Every entry below needs to be printed again exactly, with its pictures left out.

(INFORMATION):
|---|

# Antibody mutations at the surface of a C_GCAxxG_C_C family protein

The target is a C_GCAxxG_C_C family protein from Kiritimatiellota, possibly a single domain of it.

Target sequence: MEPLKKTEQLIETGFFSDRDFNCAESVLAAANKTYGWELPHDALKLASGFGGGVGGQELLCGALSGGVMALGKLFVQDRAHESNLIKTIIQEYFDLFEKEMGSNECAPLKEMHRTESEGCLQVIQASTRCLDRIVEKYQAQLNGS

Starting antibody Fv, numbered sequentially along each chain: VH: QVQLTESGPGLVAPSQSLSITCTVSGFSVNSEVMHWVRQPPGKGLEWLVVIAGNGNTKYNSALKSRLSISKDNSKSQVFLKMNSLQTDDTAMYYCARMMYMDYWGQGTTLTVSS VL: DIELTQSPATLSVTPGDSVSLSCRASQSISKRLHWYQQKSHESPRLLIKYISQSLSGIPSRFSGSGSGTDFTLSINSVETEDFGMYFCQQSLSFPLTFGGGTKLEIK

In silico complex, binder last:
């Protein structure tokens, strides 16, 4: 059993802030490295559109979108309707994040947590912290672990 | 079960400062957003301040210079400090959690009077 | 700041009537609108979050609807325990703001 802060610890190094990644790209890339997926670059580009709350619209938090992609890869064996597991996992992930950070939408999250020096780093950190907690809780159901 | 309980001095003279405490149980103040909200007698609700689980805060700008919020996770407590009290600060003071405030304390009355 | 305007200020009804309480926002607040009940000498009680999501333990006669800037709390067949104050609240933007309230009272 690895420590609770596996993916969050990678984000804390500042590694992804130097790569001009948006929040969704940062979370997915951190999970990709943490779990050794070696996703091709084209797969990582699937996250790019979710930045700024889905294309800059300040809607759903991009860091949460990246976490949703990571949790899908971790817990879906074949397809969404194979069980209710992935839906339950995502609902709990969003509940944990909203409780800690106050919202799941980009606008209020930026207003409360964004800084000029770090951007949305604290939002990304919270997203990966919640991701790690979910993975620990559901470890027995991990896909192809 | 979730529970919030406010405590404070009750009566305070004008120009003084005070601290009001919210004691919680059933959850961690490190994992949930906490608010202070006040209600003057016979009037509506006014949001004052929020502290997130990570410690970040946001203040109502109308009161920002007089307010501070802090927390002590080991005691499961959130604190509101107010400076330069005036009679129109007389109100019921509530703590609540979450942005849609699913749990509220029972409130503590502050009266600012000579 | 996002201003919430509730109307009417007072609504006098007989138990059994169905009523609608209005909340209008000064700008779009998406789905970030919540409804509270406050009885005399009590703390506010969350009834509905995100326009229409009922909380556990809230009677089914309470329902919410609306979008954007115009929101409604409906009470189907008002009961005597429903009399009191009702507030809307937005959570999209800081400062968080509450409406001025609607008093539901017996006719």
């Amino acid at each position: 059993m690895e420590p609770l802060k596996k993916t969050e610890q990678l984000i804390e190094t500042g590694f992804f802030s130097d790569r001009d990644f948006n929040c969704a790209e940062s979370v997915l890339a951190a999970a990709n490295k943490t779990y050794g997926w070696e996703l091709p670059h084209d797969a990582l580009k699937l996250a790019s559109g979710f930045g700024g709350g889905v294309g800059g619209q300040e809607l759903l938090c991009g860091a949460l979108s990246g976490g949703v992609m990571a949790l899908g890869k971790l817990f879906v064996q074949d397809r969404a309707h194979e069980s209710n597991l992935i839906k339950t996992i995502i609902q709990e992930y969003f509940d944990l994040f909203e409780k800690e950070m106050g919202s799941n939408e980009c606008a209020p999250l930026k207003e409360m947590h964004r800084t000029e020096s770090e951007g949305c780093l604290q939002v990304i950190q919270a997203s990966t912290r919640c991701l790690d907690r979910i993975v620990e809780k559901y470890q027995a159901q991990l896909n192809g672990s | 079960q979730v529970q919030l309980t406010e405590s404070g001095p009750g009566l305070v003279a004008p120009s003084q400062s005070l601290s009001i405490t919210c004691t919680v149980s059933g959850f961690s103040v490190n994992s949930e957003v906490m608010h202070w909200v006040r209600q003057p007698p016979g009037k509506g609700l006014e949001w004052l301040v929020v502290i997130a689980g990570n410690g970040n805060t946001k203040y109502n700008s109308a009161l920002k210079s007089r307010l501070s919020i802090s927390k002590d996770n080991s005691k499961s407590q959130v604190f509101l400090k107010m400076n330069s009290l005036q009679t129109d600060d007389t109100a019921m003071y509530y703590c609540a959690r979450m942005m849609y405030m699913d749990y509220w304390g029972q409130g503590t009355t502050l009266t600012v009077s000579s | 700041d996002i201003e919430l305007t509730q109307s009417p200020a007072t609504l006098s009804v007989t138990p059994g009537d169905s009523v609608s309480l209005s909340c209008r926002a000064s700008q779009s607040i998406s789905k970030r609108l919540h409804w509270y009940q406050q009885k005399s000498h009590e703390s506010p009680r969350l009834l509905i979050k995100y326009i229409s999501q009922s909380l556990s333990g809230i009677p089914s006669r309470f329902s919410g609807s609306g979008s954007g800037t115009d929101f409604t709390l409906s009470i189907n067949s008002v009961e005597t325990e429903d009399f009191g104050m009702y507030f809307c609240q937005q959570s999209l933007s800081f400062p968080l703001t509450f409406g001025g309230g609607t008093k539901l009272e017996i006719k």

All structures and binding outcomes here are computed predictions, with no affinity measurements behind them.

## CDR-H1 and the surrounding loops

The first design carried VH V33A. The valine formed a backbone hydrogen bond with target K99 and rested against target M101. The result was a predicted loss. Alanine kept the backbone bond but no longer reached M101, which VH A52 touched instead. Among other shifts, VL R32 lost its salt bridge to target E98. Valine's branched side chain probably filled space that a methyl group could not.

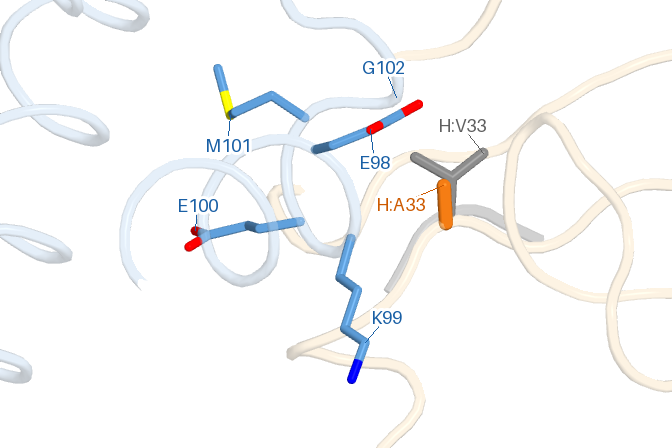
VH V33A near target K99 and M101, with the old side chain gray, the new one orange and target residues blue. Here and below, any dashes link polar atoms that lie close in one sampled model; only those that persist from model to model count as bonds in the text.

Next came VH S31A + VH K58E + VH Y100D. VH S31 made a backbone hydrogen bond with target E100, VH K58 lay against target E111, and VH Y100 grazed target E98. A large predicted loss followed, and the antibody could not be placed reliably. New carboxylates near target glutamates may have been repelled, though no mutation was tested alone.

|---|

(EXERCISE RESPONSE):
# Antibody mutations at the surface of a C_GCAxxG_C_C family protein

The target is a C_GCAxxG_C_C family protein from Kiritimatiellota, possibly a single domain of it.

Target sequence: MEPLKKTEQLIETGFFSDRDFNCAESVLAAANKTYGWELPHDALKLASGFGGGVGGQELLCGALSGGVMALGKLFVQDRAHESNLIKTIIQEYFDLFEKEMGSNECAPLKEMHRTESEGCLQVIQASTRCLDRIVEKYQAQLNGS

Starting antibody Fv, numbered sequentially along each chain: VH: QVQLTESGPGLVAPSQSLSITCTVSGFSVNSEVMHWVRQPPGKGLEWLVVIAGNGNTKYNSALKSRLSISKDNSKSQVFLKMNSLQTDDTAMYYCARMMYMDYWGQGTTLTVSS VL: DIELTQSPATLSVTPGDSVSLSCRASQSISKRLHWYQQKSHESPRLLIKYISQSLSGIPSRFSGSGSGTDFTLSINSVETEDFGMYFCQQSLSFPLTFGGGTKLEIK

In silico complex, binder last:
């Protein structure tokens, strides 16, 4: 059993802030490295559109979108309707994040947590912290672990 | 079960400062957003301040210079400090959690009077 | 700041009537609108979050609807325990703001 802060610890190094990644790209890339997926670059580009709350619209938090992609890869064996597991996992992930950070939408999250020096780093950190907690809780159901 | 309980001095003279405490149980103040909200007698609700689980805060700008919020996770407590009290600060003071405030304390009355 | 305007200020009804309480926002607040009940000498009680999501333990006669800037709390067949104050609240933007309230009272 690895420590609770596996993916969050990678984000804390500042590694992804130097790569001009948006929040969704940062979370997915951190999970990709943490779990050794070696996703091709084209797969990582699937996250790019979710930045700024889905294309800059300040809607759903991009860091949460990246976490949703990571949790899908971790817990879906074949397809969404194979069980209710992935839906339950995502609902709990969003509940944990909203409780800690106050919202799941980009606008209020930026207003409360964004800084000029770090951007949305604290939002990304919270997203990966919640991701790690979910993975620990559901470890027995991990896909192809 | 979730529970919030406010405590404070009750009566305070004008120009003084005070601290009001919210004691919680059933959850961690490190994992949930906490608010202070006040209600003057016979009037509506006014949001004052929020502290997130990570410690970040946001203040109502109308009161920002007089307010501070802090927390002590080991005691499961959130604190509101107010400076330069005036009679129109007389109100019921509530703590609540979450942005849609699913749990509220029972409130503590502050009266600012000579 | 996002201003919430509730109307009417007072609504006098007989138990059994169905009523609608209005909340209008000064700008779009998406789905970030919540409804509270406050009885005399009590703390506010969350009834509905995100326009229409009922909380556990809230009677089914309470329902919410609306979008954007115009929101409604409906009470189907008002009961005597429903009399009191009702507030809307937005959570999209800081400062968080509450409406001025609607008093539901017996006719």
């Amino acid at each position: 059993m690895e420590p609770l802060k596996k993916t969050e610890q990678l984000i804390e190094t500042g590694f992804f802030s130097d790569r001009d990644f948006n929040c969704a790209e940062s979370v997915l890339a951190a999970a990709n490295k943490t779990y050794g997926w070696e996703l091709p670059h084209d797969a990582l580009k699937l996250a790019s559109g979710f930045g700024g709350g889905v294309g800059g619209q300040e809607l759903l938090c991009g860091a949460l979108s990246g976490g949703v992609m990571a949790l899908g890869k971790l817990f879906v064996q074949d397809r969404a309707h194979e069980s209710n597991l992935i839906k339950t996992i995502i609902q709990e992930y969003f509940d944990l994040f909203e409780k800690e950070m106050g919202s799941n939408e980009c606008a209020p999250l930026k207003e409360m947590h964004r800084t000029e020096s770090e951007g949305c780093l604290q939002v990304i950190q919270a997203s990966t912290r919640c991701l790690d907690r979910i993975v620990e809780k559901y470890q027995a159901q991990l896909n192809g672990s | 079960q979730v529970q919030l309980t406010e405590s404070g001095p009750g009566l305070v003279a004008p120009s003084q400062s005070l601290s009001i405490t919210c004691t919680v149980s059933g959850f961690s103040v490190n994992s949930e957003v906490m608010h202070w909200v006040r209600q003057p007698p016979g009037k509506g609700l006014e949001w004052l301040v929020v502290i997130a689980g990570n410690g970040n805060t946001k203040y109502n700008s109308a009161l920002k210079s007089r307010l501070s919020i802090s927390k002590d996770n080991s005691k499961s407590q959130v604190f509101l400090k107010m400076n330069s009290l005036q009679t129109d600060d007389t109100a019921m003071y509530y703590c609540a959690r979450m942005m849609y405030m699913d749990y509220w304390g029972q409130g503590t009355t502050l009266t600012v009077s000579s | 700041d996002i201003e919430l305007t509730q109307s009417p200020a007072t609504l006098s009804v007989t138990p059994g009537d169905s009523v609608s309480l209005s909340c209008r926002a000064s700008q779009s607040i998406s789905k970030r609108l919540h409804w509270y009940q406050q009885k005399s000498h009590e703390s506010p009680r969350l009834l509905i979050k995100y326009i229409s999501q009922s909380l556990s333990g809230i009677p089914s006669r309470f329902s919410g609807s609306g979008s954007g800037t115009d929101f409604t709390l409906s009470i189907n067949s008002v009961e005597t325990e429903d009399f009191g104050m009702y507030f809307c609240q937005q959570s999209l933007s800081f400062p968080l703001t509450f409406g001025g309230g609607t008093k539901l009272e017996i006719k």

All structures and binding outcomes here are computed predictions, with no affinity measurements behind them.

## CDR-H1 and the surrounding loops

The first design carried VH V33A. The valine formed a backbone hydrogen bond with target K99 and rested against target M101. The result was a predicted loss. Alanine kept the backbone bond but no longer reached M101, which VH A52 touched instead. Among other shifts, VL R32 lost its salt bridge to target E98. Valine's branched side chain probably filled space that a methyl group could not.

VH V33A near target K99 and M101, with the old side chain gray, the new one orange and target residues blue. Here and below, any dashes link polar atoms that lie close in one sampled model; only those that persist from model to model count as bonds in the text.

Next came VH S31A + VH K58E + VH Y100D. VH S31 made a backbone hydrogen bond with target E100, VH K58 lay against target E111, and VH Y100 grazed target E98. A large predicted loss followed, and the antibody could not be placed reliably. New carboxylates near target glutamates may have been repelled, though no mutation was tested alone.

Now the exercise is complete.